A major focus of Beijing’s offshore search for energy to fuel its rapid economic growth is on the South China Sea, where it has overlapping territorial claims with Vietnam, the Philippines, Malaysia and Brunei.

China’s Global Times on 19 April published a special report on the South China Sea, which it dubbed the ”second Persian Gulf”. The paper said that the sea contained more than 50 billion tonnes of crude oil and more than 20 trillion cubic metres of gas. This is about 25 times China’s proven reserves of oil and eight times its gas reserves. No source was cited by the Global Times for its estimate but it quoted Zhang Dawei, a senior official in the Ministry of Land and Resources, as saying that an intensified offshore search was ”the key” to solving China’s energy predicament. China’s voracious appetite for oil to run its transport system has shifted the economy from oil self-sufficiency in the early 1990s to dependence on imports for 55per cent of consumption in 2010, exceeding what the Global Times called ”the globally recognised energy security alert level of 50per cent”. Not only is China’s oil import ratio rising fast, its reliance on foreign gas is increasing apace too as the Government encourages a switch from coal, China’s predominant fuel for generating electricity, to cut air pollution and global warming emissions.

A recent report by Australia’s Macquarie investment bank forecasts that China’s gas self-sufficiency ratio was set to decline from 90 per cent in 2010 to 65 per cent in 2020. State-owned energy companies are preparing to search the seabed off the Chinese coast for oil and gas at ever greater water depths and distances from China’s shores.
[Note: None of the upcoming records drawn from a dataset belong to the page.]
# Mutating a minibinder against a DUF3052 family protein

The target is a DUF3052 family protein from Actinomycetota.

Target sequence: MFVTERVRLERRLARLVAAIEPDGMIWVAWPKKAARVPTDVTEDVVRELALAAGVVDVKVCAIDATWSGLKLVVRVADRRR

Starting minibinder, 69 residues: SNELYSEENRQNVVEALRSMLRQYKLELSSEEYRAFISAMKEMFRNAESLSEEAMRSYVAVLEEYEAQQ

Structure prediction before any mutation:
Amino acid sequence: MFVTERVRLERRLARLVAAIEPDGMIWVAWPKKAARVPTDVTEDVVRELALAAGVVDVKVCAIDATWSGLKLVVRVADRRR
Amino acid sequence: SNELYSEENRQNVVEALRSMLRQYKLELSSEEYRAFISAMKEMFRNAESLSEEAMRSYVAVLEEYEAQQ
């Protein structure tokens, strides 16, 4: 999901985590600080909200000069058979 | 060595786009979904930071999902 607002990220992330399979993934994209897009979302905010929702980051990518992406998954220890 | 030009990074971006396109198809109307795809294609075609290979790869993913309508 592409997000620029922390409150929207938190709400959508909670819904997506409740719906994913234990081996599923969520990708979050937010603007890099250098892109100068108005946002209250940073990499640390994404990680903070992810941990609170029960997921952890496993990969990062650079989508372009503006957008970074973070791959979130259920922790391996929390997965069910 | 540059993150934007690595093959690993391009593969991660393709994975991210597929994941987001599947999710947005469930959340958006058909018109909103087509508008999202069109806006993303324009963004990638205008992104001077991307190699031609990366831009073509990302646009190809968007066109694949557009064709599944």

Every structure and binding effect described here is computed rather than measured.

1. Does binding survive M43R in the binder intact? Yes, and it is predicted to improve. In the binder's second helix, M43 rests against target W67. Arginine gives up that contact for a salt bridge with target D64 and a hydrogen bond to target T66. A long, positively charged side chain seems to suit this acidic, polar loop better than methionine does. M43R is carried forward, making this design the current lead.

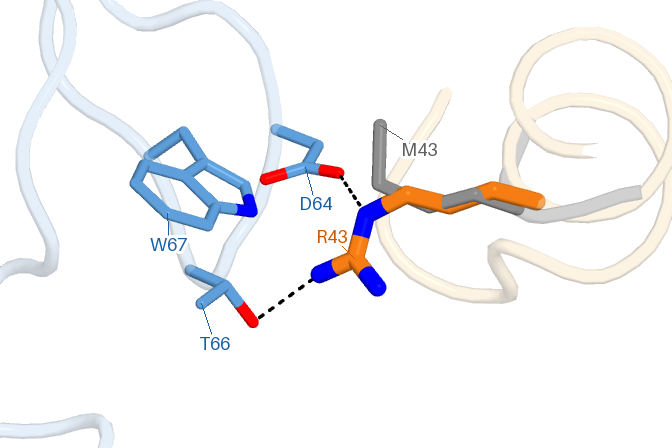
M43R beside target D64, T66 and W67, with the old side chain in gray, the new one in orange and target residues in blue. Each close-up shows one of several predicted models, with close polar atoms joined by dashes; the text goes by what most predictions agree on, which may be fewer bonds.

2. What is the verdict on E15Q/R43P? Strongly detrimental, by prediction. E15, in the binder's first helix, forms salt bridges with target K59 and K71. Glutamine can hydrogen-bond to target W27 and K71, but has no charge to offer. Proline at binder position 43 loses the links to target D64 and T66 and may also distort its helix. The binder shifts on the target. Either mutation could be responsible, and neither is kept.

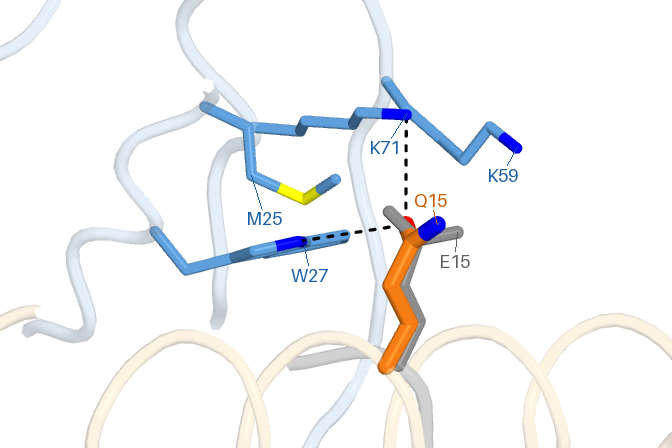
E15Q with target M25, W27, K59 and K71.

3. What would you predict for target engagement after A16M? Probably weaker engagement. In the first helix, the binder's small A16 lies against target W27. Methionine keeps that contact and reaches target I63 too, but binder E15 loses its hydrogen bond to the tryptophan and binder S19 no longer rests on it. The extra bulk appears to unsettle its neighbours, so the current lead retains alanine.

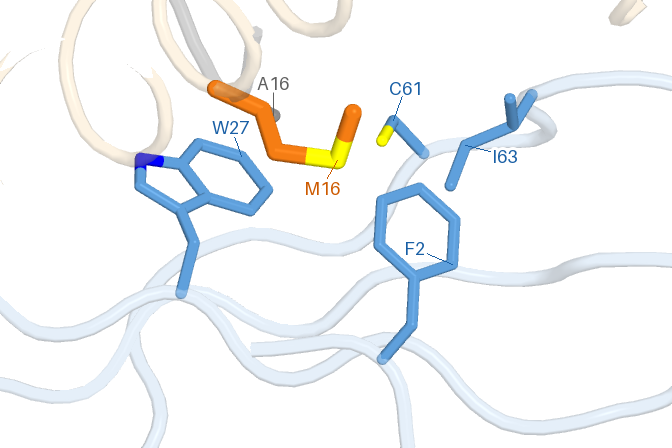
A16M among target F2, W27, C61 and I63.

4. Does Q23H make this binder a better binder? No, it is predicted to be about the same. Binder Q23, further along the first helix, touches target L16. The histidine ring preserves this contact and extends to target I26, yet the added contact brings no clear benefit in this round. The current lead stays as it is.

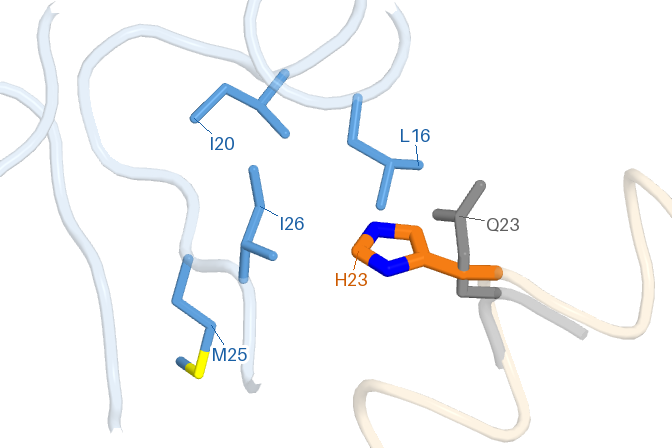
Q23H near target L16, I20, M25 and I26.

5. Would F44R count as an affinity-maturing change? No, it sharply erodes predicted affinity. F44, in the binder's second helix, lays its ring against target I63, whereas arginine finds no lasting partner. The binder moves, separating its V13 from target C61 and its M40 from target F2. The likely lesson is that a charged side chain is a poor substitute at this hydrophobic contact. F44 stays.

CNOOC, the flagship offshore oil and gas producer, has outlined plans for a major push into the area over the next few years. China’s navy and air force are rapidly acquiring the equipment and skills to project power into the South China Sea and protect Chinese energy companies there.
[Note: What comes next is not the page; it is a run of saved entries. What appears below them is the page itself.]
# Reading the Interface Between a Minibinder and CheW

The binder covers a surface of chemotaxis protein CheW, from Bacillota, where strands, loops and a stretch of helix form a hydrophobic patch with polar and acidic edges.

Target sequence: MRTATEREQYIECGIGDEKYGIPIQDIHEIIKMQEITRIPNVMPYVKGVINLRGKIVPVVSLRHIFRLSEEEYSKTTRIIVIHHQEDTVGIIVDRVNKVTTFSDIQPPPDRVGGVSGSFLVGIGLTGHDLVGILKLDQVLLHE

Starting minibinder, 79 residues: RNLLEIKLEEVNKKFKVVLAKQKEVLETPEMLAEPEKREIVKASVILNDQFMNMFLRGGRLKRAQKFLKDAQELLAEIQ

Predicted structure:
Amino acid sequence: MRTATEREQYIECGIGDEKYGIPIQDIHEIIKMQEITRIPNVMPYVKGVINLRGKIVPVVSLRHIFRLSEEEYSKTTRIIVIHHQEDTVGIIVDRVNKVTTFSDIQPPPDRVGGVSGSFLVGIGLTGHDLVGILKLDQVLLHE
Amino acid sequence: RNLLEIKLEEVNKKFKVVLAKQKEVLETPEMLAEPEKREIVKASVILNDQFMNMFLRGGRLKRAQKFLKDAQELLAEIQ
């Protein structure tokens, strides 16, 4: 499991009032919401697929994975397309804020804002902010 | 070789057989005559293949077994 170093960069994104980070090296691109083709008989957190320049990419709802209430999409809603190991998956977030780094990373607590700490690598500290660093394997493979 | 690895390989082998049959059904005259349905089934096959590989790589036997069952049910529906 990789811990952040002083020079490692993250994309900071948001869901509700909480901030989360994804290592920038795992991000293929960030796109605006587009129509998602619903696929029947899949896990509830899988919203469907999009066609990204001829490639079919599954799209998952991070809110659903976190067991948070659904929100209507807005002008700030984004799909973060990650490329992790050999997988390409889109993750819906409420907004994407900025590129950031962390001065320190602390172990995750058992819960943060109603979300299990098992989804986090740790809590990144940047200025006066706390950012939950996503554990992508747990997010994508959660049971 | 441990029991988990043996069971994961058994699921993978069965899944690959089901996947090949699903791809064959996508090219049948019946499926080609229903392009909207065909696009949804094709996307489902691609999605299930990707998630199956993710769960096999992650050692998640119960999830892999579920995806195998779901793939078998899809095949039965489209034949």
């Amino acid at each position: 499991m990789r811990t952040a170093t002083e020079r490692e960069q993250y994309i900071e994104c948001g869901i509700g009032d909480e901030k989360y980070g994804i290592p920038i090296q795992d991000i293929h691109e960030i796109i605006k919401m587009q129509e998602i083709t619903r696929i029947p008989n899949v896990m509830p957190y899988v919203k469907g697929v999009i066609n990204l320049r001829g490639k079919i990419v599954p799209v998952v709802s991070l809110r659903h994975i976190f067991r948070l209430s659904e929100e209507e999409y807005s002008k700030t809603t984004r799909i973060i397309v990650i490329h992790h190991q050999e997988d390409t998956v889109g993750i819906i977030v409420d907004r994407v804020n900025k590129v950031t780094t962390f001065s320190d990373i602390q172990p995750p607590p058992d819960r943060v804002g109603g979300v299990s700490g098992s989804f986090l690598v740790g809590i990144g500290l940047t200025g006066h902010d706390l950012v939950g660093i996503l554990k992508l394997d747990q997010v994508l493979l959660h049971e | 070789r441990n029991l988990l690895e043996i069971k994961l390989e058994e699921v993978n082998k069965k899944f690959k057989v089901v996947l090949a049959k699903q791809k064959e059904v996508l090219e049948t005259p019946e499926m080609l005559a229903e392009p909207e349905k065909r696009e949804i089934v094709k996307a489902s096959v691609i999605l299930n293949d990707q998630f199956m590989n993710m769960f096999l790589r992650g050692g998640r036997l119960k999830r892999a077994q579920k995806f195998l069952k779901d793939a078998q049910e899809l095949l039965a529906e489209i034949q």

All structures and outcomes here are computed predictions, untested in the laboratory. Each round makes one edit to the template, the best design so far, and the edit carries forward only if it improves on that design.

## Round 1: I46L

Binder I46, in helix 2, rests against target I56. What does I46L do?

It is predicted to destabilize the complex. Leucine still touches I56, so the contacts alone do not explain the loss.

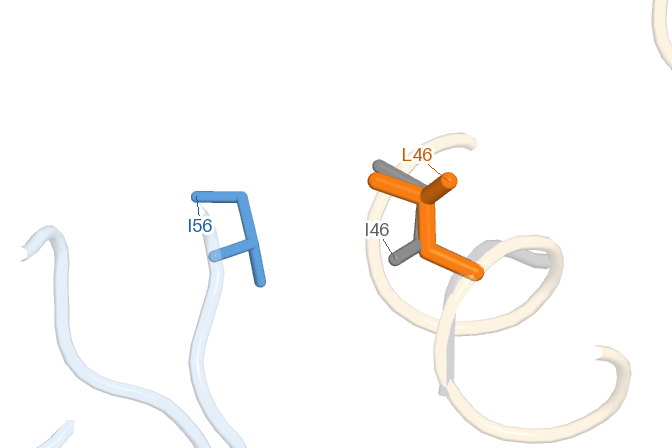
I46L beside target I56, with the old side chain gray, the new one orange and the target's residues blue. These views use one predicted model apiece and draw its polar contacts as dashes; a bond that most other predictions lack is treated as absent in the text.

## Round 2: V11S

Until now, China’s energy search and production have been confined to the northern sector of the South China Sea off Hong Kong and Hainan Island. Only Taiwan contests China’s territorial claims in this area.

But just this month, Bejing reiterated its assertion of control over some 80per cent of the South China Sea and all the islands and reefs in a U-shaped claim extending deep into the maritime centre of South-East Asia. It did so in a letter of protest that was circulated to all member states of the United Nations.

In the letter, dated 14 April, China said that since the 1970s, the Philippines had ”started to invade and occupy some islands and reefs of China’s Nansha Islands”, known in English as the Spratly Islands. In defining the scope of its claim, Beijing’s letter went further than its previous UN protests at Malaysian and Vietnamese territorial claims in the South China Sea.

Beijing’s letter asserted that the widely scattered Spratly Islands were ”fully entitled” to their own Territorial Sea, Exclusive Economic Zone and Continental Shelf, even though most are uninhabited and barely visible at high tide.

There is no way that China could use current international law to justify a claim. But in the UN letter, China justified the claim based on two of its own controversial maritime laws, in addition to the 1982 UN Convention on the Law of the Sea.

The national laws validate China’s claims; the UN treaty does not. If the struggle to control the South China Sea is based on power politics instead of current international law, Beijing will have the upper hand against weaker opponents.